[Dataset records — start]
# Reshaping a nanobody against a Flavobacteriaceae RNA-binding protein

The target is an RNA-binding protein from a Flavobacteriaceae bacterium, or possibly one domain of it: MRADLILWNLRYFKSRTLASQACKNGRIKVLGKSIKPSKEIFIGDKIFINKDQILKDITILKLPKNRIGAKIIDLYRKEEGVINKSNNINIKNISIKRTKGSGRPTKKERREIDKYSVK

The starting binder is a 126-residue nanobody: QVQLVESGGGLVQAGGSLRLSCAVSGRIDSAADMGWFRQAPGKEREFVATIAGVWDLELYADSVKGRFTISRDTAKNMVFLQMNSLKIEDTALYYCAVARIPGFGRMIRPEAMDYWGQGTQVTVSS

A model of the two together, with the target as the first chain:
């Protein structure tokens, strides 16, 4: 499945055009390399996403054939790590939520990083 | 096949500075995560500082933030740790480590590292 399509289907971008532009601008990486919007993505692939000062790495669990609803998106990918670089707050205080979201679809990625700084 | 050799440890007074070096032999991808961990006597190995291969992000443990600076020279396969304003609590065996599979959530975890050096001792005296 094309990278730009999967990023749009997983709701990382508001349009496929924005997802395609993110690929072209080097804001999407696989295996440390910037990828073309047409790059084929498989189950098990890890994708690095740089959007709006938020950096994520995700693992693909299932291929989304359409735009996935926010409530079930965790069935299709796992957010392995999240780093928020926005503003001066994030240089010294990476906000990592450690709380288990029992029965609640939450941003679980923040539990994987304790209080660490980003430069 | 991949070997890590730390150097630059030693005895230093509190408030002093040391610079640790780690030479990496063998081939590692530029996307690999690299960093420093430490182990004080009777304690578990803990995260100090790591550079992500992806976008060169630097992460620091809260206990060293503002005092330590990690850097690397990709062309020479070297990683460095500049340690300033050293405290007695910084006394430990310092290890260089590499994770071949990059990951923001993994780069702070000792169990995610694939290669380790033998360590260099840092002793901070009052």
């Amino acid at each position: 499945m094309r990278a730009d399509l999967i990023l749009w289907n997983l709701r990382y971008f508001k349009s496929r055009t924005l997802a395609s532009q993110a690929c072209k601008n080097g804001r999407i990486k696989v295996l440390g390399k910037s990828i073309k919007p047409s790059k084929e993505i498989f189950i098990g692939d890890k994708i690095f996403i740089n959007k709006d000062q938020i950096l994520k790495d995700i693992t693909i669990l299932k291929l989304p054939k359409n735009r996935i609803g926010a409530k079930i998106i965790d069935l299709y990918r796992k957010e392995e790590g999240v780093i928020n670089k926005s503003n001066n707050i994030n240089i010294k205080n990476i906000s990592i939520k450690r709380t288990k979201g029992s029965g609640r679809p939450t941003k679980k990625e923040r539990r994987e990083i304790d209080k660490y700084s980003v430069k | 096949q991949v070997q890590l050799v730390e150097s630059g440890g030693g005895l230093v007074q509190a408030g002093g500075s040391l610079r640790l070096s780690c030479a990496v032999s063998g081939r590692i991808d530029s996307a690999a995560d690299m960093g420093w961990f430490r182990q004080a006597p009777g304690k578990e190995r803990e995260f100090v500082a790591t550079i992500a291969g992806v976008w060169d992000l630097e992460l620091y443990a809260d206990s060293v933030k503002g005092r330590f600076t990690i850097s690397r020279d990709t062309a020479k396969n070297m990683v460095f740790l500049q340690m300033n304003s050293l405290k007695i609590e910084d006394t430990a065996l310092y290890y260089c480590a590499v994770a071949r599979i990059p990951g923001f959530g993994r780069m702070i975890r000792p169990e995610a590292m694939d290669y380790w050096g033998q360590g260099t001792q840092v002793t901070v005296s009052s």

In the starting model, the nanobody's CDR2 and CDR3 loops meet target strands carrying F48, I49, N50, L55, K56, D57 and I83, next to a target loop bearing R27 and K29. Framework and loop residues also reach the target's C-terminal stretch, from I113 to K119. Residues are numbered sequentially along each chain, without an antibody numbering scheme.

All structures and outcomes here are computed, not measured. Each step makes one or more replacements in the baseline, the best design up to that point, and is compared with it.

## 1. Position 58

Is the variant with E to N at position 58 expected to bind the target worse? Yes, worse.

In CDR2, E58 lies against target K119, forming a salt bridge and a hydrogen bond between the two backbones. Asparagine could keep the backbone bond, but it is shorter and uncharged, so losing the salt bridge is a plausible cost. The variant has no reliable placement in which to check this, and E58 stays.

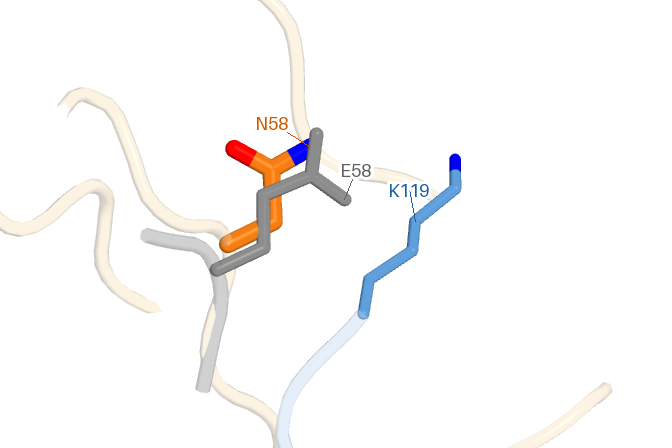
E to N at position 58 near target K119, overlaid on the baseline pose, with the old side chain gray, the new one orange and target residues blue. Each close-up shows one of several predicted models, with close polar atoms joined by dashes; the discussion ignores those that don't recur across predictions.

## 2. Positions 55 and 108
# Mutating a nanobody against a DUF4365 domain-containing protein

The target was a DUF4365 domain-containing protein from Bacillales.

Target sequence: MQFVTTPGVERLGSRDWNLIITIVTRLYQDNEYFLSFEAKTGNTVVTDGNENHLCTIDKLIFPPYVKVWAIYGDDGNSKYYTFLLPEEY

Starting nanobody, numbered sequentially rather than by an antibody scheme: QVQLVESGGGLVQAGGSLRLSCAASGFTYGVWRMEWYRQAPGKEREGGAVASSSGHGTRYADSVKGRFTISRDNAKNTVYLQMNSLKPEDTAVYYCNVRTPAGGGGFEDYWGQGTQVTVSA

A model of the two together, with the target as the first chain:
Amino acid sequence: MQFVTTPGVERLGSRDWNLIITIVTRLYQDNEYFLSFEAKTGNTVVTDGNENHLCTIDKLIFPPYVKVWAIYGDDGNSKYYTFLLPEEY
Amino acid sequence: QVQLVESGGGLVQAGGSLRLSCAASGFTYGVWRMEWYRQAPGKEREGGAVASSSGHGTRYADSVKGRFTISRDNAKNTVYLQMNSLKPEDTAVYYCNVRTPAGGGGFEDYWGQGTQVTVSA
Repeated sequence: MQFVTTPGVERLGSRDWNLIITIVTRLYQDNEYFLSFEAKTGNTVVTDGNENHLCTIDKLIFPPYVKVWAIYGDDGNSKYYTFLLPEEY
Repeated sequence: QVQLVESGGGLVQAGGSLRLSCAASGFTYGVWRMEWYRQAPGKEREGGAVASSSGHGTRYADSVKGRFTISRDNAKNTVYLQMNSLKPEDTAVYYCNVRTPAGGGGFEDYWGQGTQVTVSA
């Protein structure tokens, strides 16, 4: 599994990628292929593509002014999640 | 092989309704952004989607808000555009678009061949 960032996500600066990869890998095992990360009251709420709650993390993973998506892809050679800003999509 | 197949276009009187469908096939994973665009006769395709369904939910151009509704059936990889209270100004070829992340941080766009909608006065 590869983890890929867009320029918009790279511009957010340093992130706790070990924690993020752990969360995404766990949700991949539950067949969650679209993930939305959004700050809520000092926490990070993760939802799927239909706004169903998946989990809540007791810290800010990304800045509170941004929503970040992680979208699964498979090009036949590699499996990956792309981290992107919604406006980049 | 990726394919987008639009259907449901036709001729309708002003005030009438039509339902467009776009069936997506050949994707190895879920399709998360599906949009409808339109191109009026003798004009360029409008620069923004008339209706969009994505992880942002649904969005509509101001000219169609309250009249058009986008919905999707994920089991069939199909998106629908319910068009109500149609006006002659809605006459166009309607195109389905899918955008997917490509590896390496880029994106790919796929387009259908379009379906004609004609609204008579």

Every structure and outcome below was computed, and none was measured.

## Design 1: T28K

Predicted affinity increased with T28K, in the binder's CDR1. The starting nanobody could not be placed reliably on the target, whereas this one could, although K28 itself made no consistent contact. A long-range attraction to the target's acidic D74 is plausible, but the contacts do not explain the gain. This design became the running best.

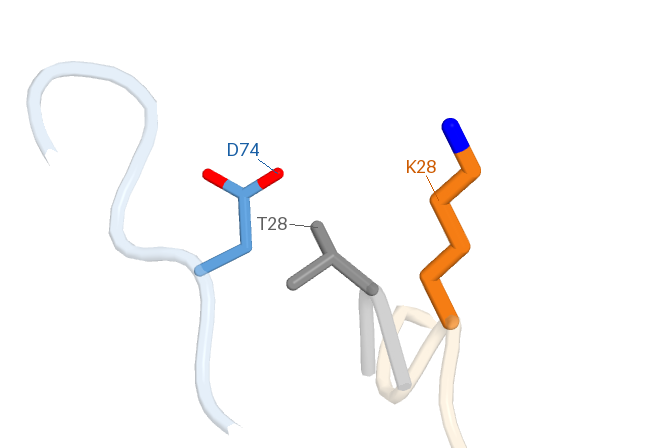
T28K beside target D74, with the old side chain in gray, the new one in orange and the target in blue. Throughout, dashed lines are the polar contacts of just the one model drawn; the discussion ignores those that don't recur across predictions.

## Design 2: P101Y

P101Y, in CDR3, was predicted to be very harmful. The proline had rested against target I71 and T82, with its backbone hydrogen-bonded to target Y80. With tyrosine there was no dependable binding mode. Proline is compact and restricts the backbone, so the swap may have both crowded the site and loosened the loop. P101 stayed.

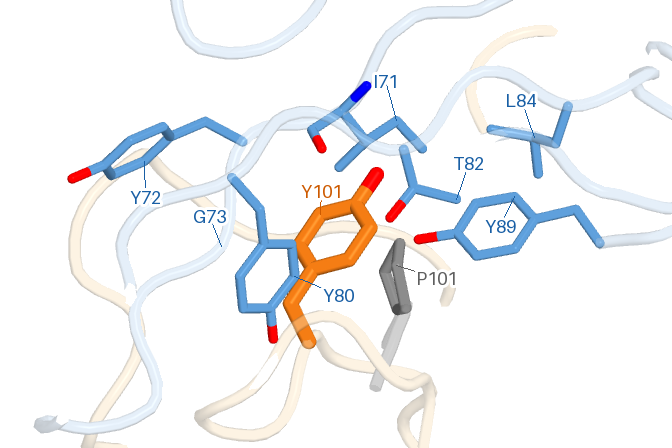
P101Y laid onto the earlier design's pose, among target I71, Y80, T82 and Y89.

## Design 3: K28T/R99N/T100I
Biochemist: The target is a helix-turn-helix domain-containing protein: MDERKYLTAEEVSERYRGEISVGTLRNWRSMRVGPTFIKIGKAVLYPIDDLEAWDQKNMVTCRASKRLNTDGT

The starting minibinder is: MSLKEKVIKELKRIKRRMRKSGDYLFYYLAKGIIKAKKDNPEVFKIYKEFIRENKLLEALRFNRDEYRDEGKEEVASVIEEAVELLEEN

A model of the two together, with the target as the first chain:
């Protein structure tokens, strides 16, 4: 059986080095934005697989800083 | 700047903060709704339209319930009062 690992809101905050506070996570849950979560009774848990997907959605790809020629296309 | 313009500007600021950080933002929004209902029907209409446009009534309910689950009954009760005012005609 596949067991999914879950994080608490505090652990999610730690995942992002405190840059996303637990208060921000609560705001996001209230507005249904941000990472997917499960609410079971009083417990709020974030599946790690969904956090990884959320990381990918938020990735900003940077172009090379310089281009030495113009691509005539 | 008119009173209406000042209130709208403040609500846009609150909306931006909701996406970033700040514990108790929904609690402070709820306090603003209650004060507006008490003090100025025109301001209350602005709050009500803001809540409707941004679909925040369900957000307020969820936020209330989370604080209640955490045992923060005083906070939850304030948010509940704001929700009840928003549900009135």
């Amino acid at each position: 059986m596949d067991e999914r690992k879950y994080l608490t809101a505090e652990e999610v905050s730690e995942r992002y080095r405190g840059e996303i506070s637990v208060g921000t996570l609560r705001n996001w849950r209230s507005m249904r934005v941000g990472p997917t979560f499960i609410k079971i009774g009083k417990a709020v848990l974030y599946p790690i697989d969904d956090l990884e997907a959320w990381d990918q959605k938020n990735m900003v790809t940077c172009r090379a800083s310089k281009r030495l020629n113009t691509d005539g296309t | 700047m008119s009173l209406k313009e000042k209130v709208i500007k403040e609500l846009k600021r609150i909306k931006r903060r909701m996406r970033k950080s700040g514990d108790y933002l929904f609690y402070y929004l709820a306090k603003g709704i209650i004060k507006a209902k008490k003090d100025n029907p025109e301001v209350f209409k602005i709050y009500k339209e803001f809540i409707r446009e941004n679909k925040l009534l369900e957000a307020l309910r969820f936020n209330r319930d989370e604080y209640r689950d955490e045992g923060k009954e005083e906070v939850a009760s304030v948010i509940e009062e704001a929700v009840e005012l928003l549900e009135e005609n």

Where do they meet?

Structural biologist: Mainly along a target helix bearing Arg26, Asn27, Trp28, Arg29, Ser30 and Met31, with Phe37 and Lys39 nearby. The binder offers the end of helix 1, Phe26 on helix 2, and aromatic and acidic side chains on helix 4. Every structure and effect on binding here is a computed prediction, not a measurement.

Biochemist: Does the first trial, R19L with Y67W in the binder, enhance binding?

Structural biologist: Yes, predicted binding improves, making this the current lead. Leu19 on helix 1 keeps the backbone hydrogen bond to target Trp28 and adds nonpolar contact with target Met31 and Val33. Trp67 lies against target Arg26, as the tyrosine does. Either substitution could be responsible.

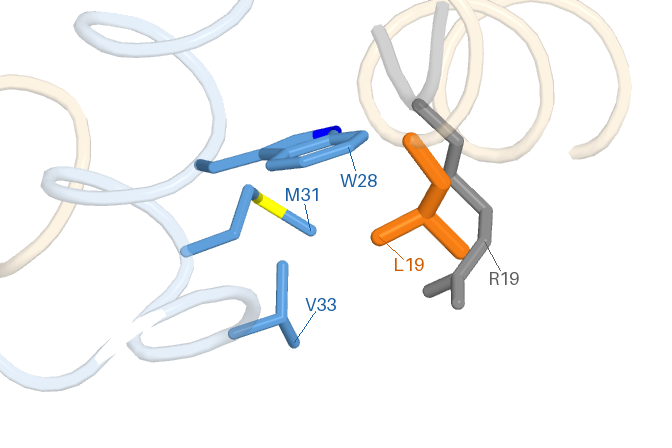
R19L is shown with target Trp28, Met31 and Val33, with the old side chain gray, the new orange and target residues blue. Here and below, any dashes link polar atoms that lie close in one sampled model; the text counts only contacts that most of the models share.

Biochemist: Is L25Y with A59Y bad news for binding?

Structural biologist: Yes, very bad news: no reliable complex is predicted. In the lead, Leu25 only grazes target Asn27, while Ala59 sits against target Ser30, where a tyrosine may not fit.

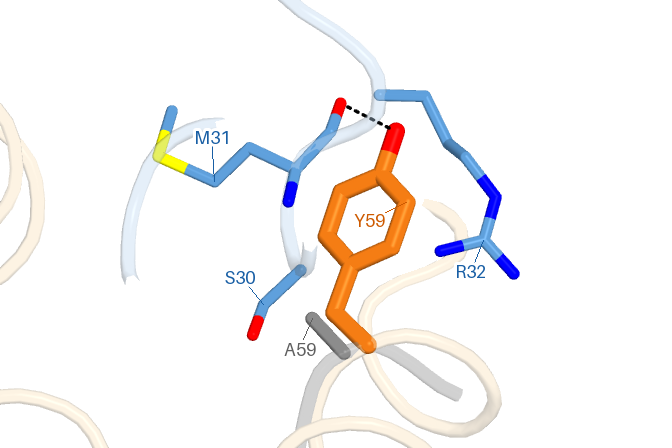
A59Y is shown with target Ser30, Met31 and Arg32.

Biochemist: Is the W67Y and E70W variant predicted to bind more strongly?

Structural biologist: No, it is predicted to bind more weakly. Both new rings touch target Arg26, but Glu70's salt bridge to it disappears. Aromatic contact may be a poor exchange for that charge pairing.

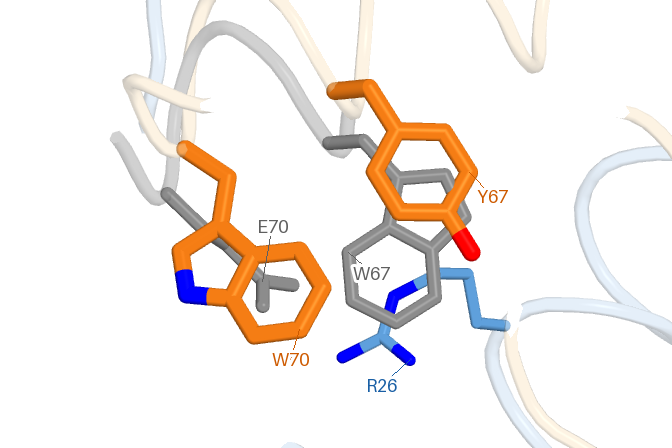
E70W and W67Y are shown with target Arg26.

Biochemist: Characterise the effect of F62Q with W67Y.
[Dataset records — finish]
[The problem]
The lines from the one containing "Biochemist: Is L25Y" through the last line of the records are what you should copy, word for word and nothing else, with pictures left out.

[Output of the task]
Biochemist: Is L25Y with A59Y bad news for binding?

Structural biologist: Yes, very bad news: no reliable complex is predicted. In the lead, Leu25 only grazes target Asn27, while Ala59 sits against target Ser30, where a tyrosine may not fit.

A59Y is shown with target Ser30, Met31 and Arg32.

Biochemist: Is the W67Y and E70W variant predicted to bind more strongly?

Structural biologist: No, it is predicted to bind more weakly. Both new rings touch target Arg26, but Glu70's salt bridge to it disappears. Aromatic contact may be a poor exchange for that charge pairing.

E70W and W67Y are shown with target Arg26.

Biochemist: Characterise the effect of F62Q with W67Y.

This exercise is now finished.